LMP=(T+273)×(20+logt) ・・・(1)
ただし、T:加熱温度(℃)
t:加熱時間(h)
である。
【0016】
本発明のクリープ強度劣化部の再生熱処理方法において、前記加熱温度を、「Ac3変態点+30℃」から「Ac3変態点+70℃」の範囲内とすることが望ましい。
【発明の効果】
【0017】
本発明のクリープ強度劣化部の再生熱処理方法によれば、クリープ損傷により劣化した部位、特に溶接部等のクリープ劣化部を再生してクリープ強度を回復させることが可能である。クリープ破断時間を新材との比で0.8以上と大きくすることができ、クリープ劣化部の延命化を図ることができる。
【図面の簡単な説明】
【0018】
【図1】再生熱処理のパターンを模式的に例示する図で、(a)は焼きならし後、焼き戻し処理を行う場合、(b)は焼きなまし処理を行う場合である。
【図2】再生熱処理前後のボイド生成(または存在)形態を模式的に示す図で、(a)は再生熱処理前のボイドの生成形態を示す図、(b)は再生熱処理後のボイドの存在形態を示す図である。

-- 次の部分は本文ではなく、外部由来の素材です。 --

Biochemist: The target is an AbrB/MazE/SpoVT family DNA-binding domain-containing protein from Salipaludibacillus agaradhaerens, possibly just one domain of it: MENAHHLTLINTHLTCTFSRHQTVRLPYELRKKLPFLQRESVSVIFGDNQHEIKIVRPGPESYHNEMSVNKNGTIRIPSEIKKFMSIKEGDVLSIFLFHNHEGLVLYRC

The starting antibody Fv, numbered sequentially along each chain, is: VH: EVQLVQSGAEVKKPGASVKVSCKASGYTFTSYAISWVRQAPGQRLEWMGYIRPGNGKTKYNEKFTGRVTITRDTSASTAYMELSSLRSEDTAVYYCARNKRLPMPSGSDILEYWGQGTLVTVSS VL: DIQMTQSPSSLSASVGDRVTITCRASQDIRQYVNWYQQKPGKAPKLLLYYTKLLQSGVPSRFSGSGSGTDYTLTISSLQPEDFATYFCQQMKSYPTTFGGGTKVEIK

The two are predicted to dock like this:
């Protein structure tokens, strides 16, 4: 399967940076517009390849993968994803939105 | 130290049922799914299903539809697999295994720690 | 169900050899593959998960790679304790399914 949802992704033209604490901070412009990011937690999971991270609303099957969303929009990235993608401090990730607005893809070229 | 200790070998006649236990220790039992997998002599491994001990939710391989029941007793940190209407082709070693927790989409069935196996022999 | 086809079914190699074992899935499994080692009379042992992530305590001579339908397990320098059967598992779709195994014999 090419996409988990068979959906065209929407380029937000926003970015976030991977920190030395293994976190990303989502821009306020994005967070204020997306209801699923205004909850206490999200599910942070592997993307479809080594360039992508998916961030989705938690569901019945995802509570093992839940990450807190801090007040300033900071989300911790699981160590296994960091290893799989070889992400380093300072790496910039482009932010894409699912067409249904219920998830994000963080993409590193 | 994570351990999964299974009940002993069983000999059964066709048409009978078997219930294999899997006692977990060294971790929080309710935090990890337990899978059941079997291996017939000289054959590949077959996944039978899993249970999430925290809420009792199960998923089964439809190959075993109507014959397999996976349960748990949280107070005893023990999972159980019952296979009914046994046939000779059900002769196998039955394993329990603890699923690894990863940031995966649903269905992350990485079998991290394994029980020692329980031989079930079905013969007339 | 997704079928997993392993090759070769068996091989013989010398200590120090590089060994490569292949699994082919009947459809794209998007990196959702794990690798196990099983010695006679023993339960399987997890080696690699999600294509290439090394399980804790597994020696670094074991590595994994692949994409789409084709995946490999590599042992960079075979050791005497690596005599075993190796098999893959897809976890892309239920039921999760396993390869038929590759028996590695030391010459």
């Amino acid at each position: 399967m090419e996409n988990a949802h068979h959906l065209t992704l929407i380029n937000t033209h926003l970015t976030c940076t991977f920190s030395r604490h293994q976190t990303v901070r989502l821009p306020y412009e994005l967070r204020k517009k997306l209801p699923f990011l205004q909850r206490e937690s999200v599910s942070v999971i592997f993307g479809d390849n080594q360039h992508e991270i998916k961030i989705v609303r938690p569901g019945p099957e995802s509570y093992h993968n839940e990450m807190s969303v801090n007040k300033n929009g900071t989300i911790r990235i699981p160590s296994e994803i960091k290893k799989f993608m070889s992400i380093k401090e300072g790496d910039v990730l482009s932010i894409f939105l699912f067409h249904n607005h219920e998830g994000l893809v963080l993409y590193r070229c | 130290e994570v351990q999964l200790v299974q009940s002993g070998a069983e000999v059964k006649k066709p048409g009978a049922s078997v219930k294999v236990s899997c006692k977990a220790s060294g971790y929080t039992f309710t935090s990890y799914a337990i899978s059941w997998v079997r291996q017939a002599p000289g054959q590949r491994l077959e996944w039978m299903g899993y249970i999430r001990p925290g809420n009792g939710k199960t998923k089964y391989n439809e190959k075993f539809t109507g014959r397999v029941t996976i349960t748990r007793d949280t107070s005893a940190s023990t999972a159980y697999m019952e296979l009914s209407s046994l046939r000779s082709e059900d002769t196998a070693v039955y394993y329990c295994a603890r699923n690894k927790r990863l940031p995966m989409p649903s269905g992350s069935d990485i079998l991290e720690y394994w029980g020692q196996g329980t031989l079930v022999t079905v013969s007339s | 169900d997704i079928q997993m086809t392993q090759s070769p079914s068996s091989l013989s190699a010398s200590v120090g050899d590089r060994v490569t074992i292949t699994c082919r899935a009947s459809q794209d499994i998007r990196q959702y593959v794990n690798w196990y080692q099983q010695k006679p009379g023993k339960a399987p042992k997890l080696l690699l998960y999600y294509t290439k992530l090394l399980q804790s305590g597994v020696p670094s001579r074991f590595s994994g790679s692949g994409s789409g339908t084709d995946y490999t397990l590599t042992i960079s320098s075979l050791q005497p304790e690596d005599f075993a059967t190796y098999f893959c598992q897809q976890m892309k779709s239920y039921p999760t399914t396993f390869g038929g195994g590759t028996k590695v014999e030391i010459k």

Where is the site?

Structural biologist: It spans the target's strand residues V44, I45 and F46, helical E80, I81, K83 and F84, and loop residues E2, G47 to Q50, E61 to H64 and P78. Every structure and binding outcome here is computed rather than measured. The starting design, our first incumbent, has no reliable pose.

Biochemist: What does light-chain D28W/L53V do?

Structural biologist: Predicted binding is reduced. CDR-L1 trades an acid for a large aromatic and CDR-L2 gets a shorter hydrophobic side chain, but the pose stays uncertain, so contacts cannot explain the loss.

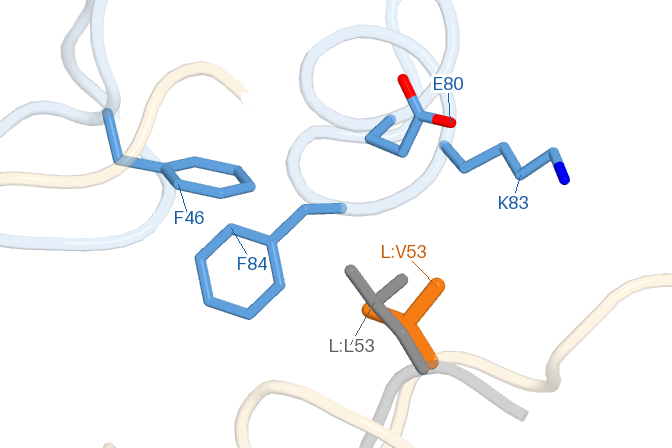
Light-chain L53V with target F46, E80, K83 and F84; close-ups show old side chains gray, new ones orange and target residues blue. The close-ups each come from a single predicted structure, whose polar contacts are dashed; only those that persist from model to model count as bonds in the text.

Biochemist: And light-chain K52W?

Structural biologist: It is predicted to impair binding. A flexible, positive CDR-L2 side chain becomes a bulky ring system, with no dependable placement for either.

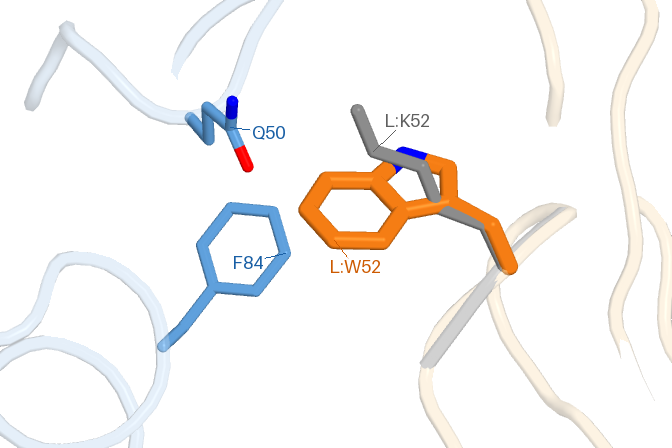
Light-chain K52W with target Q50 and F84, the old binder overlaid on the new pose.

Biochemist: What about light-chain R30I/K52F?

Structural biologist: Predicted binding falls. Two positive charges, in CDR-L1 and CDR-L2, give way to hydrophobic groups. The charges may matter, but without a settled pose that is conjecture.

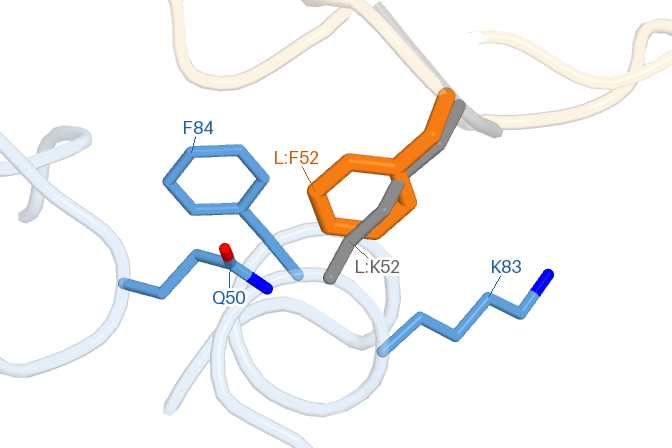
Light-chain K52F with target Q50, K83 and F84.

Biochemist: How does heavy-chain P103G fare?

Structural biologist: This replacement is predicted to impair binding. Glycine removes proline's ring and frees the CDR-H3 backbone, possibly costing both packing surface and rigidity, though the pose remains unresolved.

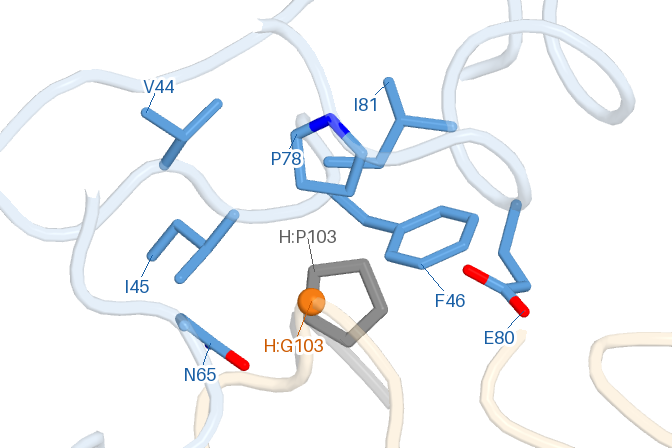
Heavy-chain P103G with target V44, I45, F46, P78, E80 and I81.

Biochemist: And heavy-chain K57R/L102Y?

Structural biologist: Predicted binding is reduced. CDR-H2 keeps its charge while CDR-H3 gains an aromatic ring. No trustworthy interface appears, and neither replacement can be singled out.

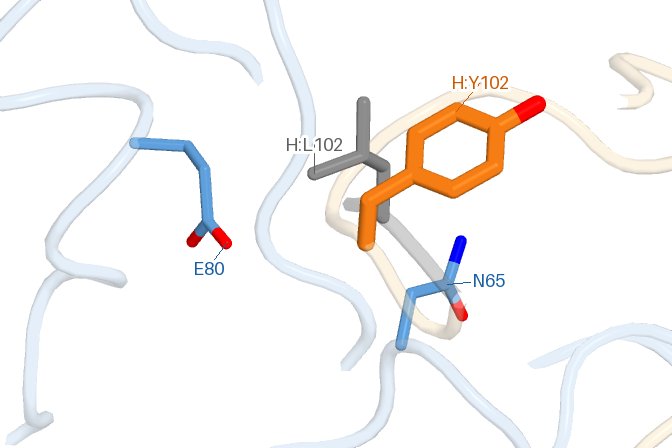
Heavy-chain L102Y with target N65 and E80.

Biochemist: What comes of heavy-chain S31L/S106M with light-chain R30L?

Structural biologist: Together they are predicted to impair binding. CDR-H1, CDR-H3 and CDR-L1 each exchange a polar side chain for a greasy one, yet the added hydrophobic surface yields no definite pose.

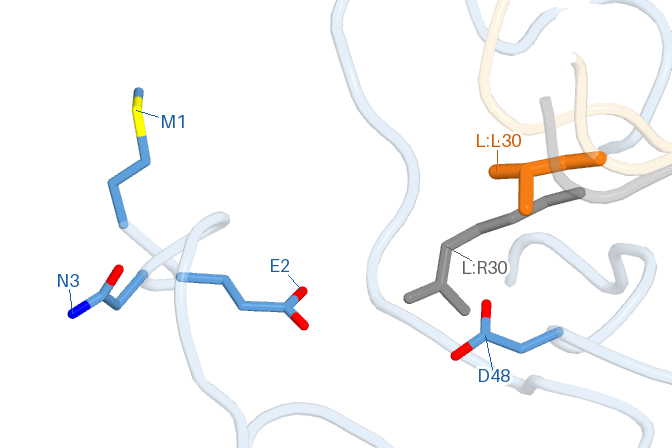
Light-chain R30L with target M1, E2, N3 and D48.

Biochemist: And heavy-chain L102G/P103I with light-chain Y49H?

【図3】再現細粒HAZ材の形状およびクリープ損傷を付与するための高周波熱処理を施す部位を示す外観図である。
【図4】環状切欠試験片の各部の寸法を示す図である。
【図5】クリープ損傷付与材の処理の流れを示す図である。
【図6】LMP値と新材に対するクリープ破断時間比との関係を示す図である。
【発明を実施するための形態】
【0019】
本発明のクリープ強度劣化部の再生熱処理方法は、前記のとおり、クリープボイドを生じている部材をAc3変態点以上の加熱温度に加熱して、オーステナイト変態を生じさせるクリープ強度劣化部の再生熱処理方法において、Ac3変態点以上の加熱温度で下記(1)式に示すLMP値が24000以上を満足する条件で熱処理を施し((1)式において、T:加熱温度(℃)、t:加熱時間(h)である)、熱処理前の前記部材の単位面積当たりの粒界に存在するクリープボイドの数に対する熱処理後の前記部材の単位面積当たりの粒界に存在するクリープボイドの数の比を0.3以下とすることを特徴とするクリープ強度劣化部の再生熱処理方法である。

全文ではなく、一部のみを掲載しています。